Assignment - Scan the entries line by line and return those with "heme".

START Extracted entries

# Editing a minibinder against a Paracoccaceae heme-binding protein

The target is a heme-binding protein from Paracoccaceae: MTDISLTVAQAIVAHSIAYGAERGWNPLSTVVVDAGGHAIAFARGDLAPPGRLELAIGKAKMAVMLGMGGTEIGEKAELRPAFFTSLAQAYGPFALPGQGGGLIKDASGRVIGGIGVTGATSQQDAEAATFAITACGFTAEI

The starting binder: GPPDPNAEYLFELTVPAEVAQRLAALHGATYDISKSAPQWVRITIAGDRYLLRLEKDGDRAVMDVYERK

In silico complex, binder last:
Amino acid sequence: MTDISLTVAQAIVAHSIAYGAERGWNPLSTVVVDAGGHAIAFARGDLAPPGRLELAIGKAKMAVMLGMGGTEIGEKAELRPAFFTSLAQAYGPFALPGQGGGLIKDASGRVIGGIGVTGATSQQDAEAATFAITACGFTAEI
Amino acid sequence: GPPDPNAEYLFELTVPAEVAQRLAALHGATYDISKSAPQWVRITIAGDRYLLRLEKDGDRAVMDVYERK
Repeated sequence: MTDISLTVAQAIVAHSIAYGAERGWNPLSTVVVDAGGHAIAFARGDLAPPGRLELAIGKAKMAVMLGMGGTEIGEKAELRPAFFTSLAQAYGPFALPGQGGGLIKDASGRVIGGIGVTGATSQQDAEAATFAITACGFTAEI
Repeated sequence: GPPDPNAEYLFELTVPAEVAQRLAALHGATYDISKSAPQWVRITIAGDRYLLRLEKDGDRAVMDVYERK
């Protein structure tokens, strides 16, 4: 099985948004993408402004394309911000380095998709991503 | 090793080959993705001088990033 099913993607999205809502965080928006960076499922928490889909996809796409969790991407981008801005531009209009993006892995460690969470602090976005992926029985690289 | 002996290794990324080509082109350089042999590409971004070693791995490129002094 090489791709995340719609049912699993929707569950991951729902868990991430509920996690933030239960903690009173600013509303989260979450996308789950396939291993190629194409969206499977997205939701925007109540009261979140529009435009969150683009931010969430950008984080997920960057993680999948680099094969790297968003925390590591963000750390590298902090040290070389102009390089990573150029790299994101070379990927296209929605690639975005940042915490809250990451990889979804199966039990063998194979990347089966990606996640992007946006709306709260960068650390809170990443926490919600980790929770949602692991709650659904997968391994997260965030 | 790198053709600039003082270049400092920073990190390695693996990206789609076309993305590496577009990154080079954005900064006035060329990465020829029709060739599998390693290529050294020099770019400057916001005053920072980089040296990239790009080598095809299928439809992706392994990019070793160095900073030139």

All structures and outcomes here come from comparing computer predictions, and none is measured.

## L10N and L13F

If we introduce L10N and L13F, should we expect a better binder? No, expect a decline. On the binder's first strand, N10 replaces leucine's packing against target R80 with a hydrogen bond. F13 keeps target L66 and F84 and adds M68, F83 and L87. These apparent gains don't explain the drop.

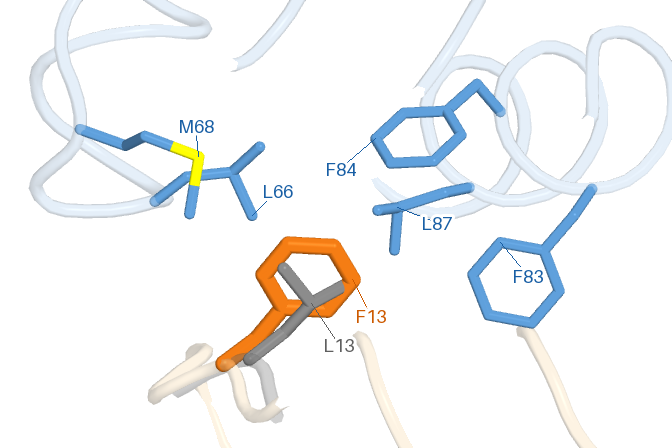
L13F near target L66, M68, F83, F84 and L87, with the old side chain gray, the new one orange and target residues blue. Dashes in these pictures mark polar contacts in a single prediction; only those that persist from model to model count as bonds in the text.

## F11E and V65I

END Extracted entries

Response area -
# Editing a minibinder against a Paracoccaceae heme-binding protein
The target is a heme-binding protein from Paracoccaceae: MTDISLTVAQAIVAHSIAYGAERGWNPLSTVVVDAGGHAIAFARGDLAPPGRLELAIGKAKMAVMLGMGGTEIGEKAELRPAFFTSLAQAYGPFALPGQGGGLIKDASGRVIGGIGVTGATSQQDAEAATFAITACGFTAEI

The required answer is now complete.